Monday, July 13, 2009
Study suggests cats are the Antichrist
Read Cats Do Control Humans, Study Finds.
Thursday, July 9, 2009
Hope against the tribal mind?

Anyway, my most recent read was David Berreby's Us and Them. I had to snap it up the instant I saw it, because it deals with the "tribal mind" as a source of conflict. Followers of this blog know that tribalism is one source of my pessimism about humanity. Berreby, however, seems to be optimistic; he stresses that there is nothing essentially tribal about people; indeed, whether we view a collection of other people as a foreign "them" or part of "us," has much to do with circumstances. If the circumstances are controlled well enough, tribal division can be overcome by prompting us to view all humans as part of the same tribe. This amounts to the "expanding circle" view that is set against such things as biological essentialism and the clash of civilizations.
I don't entirely disagree with Berreby. I think the attitudes and behavior of both individuals and groups are malleable and stimulus-dependent. I think circumstances can fairly easily prompt even seemingly good people to become liars, thieves, and murderers, but also agree that even the seemingly worst of people will become altruists under the right conditions.
However, I differ with Berreby on two points. First, I am not at all optimistic about our being able to control circumstances well enough to overcome tribalism except locally and over the comparative short term.
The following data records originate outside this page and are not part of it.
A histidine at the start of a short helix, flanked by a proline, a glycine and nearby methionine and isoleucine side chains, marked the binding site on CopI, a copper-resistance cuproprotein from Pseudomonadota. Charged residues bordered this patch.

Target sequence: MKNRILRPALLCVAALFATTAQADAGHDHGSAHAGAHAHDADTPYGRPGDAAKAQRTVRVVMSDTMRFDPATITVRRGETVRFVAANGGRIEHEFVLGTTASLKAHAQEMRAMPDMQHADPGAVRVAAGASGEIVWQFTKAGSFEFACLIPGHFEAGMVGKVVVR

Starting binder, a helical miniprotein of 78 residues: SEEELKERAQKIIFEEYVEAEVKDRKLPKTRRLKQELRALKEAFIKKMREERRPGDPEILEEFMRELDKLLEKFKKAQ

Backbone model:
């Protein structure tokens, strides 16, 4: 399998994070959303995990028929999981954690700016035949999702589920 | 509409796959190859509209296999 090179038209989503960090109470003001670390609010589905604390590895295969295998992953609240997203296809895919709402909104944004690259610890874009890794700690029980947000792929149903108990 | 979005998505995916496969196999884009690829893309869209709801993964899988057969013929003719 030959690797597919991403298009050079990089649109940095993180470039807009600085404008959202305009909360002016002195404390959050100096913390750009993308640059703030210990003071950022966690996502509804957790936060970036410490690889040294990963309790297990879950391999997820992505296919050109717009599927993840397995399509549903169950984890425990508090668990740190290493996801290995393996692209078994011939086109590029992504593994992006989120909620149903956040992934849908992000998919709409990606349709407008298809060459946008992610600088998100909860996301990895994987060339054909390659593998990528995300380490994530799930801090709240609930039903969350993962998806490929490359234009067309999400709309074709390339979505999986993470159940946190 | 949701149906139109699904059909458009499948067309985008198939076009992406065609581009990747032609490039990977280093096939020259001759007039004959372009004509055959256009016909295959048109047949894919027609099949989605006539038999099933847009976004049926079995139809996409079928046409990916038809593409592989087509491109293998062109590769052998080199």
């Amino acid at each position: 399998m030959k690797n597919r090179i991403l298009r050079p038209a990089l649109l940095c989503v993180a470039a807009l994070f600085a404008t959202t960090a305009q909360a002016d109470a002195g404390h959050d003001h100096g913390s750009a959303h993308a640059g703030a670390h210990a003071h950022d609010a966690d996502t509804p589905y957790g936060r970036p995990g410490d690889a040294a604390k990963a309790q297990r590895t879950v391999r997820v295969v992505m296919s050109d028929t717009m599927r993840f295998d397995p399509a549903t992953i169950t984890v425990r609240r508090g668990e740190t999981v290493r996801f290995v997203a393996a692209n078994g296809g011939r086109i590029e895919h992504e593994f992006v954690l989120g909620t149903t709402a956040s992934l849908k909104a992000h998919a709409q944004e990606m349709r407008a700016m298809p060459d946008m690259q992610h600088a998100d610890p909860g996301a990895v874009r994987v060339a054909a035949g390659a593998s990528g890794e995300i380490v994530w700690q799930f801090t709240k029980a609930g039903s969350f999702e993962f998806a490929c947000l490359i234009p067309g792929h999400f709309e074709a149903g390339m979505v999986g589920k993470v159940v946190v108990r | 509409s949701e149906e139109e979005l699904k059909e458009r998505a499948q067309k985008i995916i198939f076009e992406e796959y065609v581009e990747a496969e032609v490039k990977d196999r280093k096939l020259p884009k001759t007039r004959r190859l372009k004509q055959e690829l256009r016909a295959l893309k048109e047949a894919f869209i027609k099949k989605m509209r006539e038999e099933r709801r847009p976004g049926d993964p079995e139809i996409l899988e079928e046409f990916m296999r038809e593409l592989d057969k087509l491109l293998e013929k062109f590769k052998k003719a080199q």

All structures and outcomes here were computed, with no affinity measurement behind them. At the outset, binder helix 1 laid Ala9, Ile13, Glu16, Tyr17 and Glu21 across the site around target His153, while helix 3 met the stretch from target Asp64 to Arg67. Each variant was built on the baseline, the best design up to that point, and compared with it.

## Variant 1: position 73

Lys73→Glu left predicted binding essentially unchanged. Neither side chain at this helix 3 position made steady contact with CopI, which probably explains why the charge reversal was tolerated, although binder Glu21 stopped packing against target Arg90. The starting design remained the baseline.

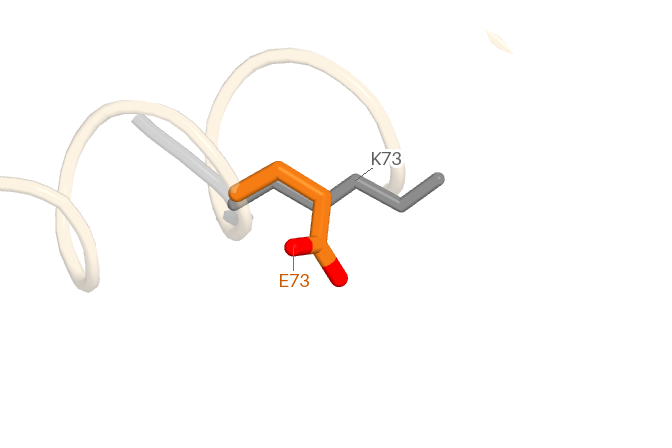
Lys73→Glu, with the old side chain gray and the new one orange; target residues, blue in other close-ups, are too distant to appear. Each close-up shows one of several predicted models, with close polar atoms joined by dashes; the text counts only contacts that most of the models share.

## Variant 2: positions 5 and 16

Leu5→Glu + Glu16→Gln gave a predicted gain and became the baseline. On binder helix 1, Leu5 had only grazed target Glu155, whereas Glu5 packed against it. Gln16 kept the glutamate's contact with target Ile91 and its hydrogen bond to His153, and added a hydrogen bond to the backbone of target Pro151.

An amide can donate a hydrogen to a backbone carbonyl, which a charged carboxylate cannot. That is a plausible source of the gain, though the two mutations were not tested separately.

This is not just a problem at the level of civilizations, but a problem within civilizations, where I think circles become increasingly unstable, and subject to violent fracture, with their expansion. Secondly, the mere fact of malleability is something that I would count as corruption. It isn't that I think people are inherently bad—I don't. But the fact that the goodness of good people is not robust—that even in a peaceful community, you must constantly be aware of shifting circumstances, and watch for the glint of the knife—that is sufficient for me to consider humanity corrupt. It is precisely because of this corruption that expanding circles are unstable.